段痕看了一眼破軍,看到她那五顏六色的臉譜,段痕這才記起這臉譜下,她那張美豔卻存在著一道永遠褪不去的印記的臉。
按照破軍所說的方法運行真力,段痕果然覺得胸口疼的沒有那麼厲害,想到南宮涵的傷勢也尚未複原,便欲將這法子教給南宮涵。但破軍好像看透了他的心事,說道:“這法子南宮涵用不得,這是屬於魔的法門,但在他的身體裏有佛的力量,若是強行運轉這法門,隻會讓他傷上加傷。”
段痕奇道:“我想什麼,你怎麼知道?”
破軍道:“因為如果我是你,我也會這麼想。”
這一瞬間,段痕覺得麵前這人並非想象中那麼絕情,絕情的人說不出這樣的話。
神壇下的台階原來很長,蜿蜒曲折,段痕走了足足一炷香的功夫才走到這台階的盡頭。所幸這台階隻有一條,不然段痕一定會迷路。

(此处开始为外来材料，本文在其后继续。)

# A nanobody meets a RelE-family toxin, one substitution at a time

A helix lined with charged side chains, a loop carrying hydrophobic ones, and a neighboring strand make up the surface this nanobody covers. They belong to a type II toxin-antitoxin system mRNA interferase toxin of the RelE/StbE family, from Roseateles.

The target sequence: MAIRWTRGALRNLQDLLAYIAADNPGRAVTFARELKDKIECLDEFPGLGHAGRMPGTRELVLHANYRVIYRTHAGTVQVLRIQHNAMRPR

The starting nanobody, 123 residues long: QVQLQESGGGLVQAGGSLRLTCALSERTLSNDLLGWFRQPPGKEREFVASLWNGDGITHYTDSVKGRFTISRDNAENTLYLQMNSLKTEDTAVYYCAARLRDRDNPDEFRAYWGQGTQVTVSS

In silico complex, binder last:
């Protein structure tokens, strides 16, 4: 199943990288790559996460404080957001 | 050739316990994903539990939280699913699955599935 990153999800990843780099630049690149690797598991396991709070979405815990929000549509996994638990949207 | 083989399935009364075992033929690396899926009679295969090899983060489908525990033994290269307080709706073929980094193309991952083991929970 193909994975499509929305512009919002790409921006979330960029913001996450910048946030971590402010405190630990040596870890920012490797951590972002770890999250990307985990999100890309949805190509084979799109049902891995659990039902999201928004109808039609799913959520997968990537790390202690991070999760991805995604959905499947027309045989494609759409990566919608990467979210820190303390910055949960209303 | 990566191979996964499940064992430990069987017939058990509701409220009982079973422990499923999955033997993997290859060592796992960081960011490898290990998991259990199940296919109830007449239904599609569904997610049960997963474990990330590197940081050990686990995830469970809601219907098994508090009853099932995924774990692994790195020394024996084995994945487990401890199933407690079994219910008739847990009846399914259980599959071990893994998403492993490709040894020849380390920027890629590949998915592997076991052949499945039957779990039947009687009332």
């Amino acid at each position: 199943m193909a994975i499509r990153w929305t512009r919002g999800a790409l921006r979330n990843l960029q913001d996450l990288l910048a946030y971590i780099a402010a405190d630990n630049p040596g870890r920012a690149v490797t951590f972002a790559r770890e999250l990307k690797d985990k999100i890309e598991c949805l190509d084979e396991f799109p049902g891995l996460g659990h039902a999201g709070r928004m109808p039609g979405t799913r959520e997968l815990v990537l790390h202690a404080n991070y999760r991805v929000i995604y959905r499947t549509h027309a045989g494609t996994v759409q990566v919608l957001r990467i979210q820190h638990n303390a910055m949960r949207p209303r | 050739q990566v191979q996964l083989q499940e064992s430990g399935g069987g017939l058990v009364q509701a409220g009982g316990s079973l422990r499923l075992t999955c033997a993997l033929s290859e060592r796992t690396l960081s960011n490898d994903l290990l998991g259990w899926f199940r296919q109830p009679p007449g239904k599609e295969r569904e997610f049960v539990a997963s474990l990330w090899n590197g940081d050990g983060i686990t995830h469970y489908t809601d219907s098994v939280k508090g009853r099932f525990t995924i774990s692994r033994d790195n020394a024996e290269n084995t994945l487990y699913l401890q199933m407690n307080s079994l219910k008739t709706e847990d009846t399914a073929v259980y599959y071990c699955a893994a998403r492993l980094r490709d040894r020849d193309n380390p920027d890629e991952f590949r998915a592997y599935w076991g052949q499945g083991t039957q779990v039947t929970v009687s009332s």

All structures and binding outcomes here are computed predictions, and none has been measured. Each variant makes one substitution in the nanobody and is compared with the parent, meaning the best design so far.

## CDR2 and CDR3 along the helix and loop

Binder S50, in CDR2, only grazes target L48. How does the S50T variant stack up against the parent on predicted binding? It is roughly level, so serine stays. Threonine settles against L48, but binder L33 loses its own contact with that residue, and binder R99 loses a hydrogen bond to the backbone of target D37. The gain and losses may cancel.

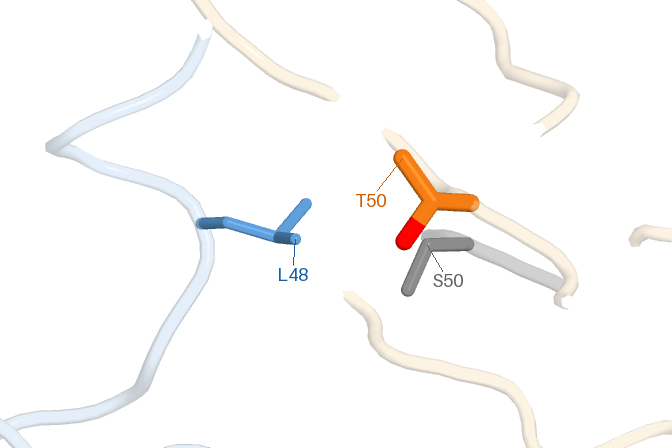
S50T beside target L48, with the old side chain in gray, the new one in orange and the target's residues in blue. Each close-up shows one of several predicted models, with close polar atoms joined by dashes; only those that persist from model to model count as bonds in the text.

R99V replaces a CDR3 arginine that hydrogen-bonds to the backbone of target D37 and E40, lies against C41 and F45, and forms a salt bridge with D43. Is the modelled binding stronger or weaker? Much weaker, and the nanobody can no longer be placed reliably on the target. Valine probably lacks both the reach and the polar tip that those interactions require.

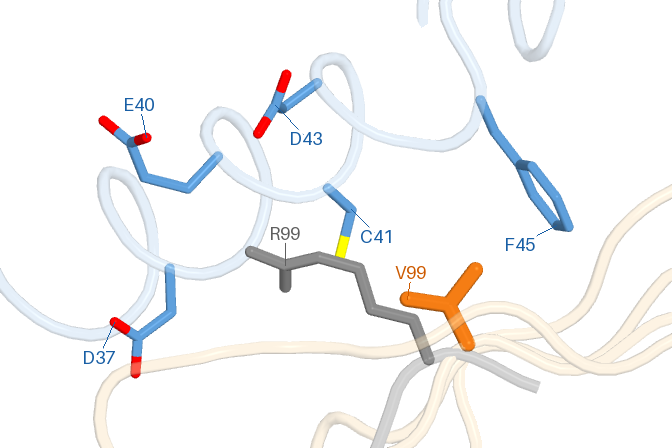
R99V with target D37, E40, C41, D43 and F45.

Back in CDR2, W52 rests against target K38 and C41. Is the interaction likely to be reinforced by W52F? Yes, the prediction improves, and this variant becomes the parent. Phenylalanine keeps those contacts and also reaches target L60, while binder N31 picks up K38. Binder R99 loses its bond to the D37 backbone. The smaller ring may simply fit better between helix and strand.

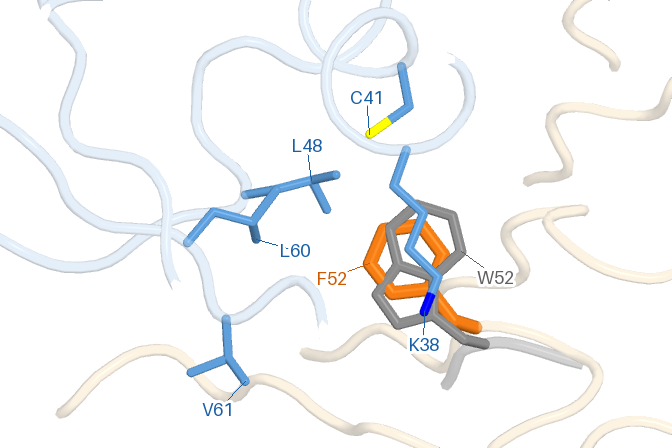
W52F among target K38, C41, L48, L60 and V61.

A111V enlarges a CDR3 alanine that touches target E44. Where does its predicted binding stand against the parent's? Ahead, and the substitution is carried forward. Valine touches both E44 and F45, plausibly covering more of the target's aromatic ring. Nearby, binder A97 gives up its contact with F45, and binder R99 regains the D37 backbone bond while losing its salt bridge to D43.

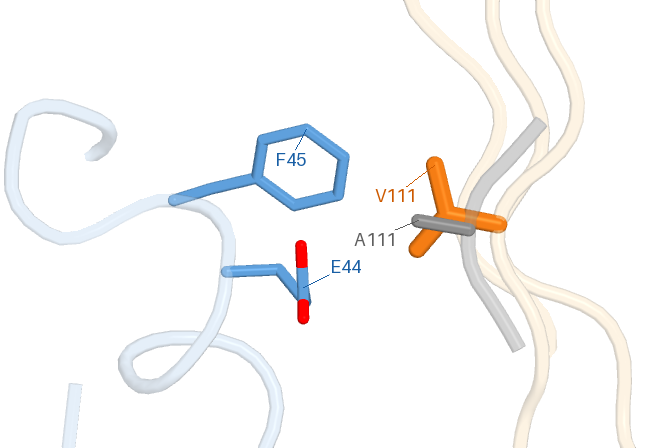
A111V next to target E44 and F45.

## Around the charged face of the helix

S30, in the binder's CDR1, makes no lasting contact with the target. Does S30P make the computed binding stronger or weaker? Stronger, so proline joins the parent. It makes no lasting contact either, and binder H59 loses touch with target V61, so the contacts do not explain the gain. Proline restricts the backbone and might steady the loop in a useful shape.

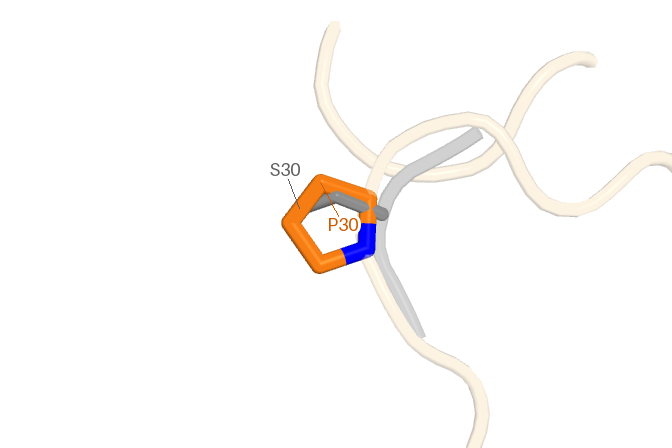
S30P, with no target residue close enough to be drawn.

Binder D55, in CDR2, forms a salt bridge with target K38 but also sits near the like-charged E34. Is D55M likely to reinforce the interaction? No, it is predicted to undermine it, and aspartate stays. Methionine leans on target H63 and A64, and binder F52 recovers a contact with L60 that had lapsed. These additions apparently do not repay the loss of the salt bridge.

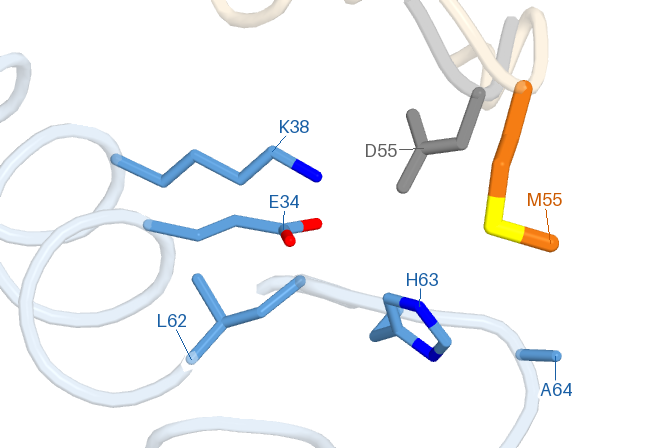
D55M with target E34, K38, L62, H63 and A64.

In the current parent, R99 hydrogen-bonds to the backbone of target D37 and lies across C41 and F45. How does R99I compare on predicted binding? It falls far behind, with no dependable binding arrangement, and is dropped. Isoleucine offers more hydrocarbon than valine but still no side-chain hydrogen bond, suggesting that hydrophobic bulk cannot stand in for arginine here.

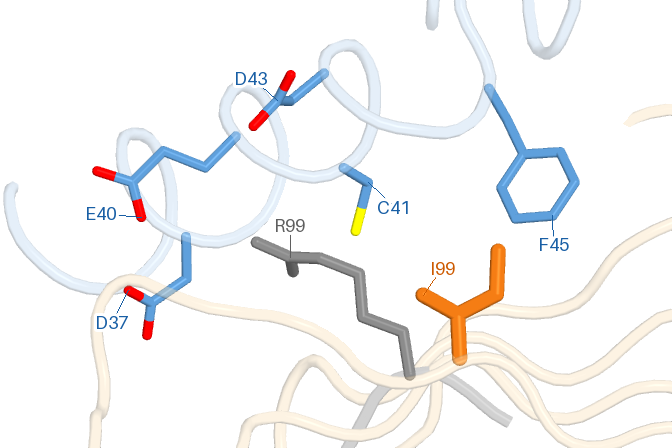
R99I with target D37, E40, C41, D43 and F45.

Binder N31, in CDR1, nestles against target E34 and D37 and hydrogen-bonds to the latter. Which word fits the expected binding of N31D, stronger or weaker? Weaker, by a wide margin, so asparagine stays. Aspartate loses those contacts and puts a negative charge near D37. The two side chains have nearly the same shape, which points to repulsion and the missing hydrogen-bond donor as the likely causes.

“看來你的傷已經好得差不多了。”元格七殺打量著段痕,其實他怎會不知段痕的傷至多好了七成,這麼問,隻因為他更知道段痕的傷就算隻好了三成也一樣會說沒事。原本這問題他是要等到五天之後再問,但他已經等不及了。
因為就在剛才,有人給他送來了一份禮物,那是一隻斷手,用刀砍下來的斷手。
他不知道斷手的主人是誰,但這對於他來說卻也無關緊要,他不知道這刀的主人是誰,但這卻正是他最為擔心的事。而當南宮涵看到這隻斷手的時候,他卻不禁想到了一個人,梵天奇。這一刀當然不是梵天奇所斬,梵天卻不正是死在這一刀之下!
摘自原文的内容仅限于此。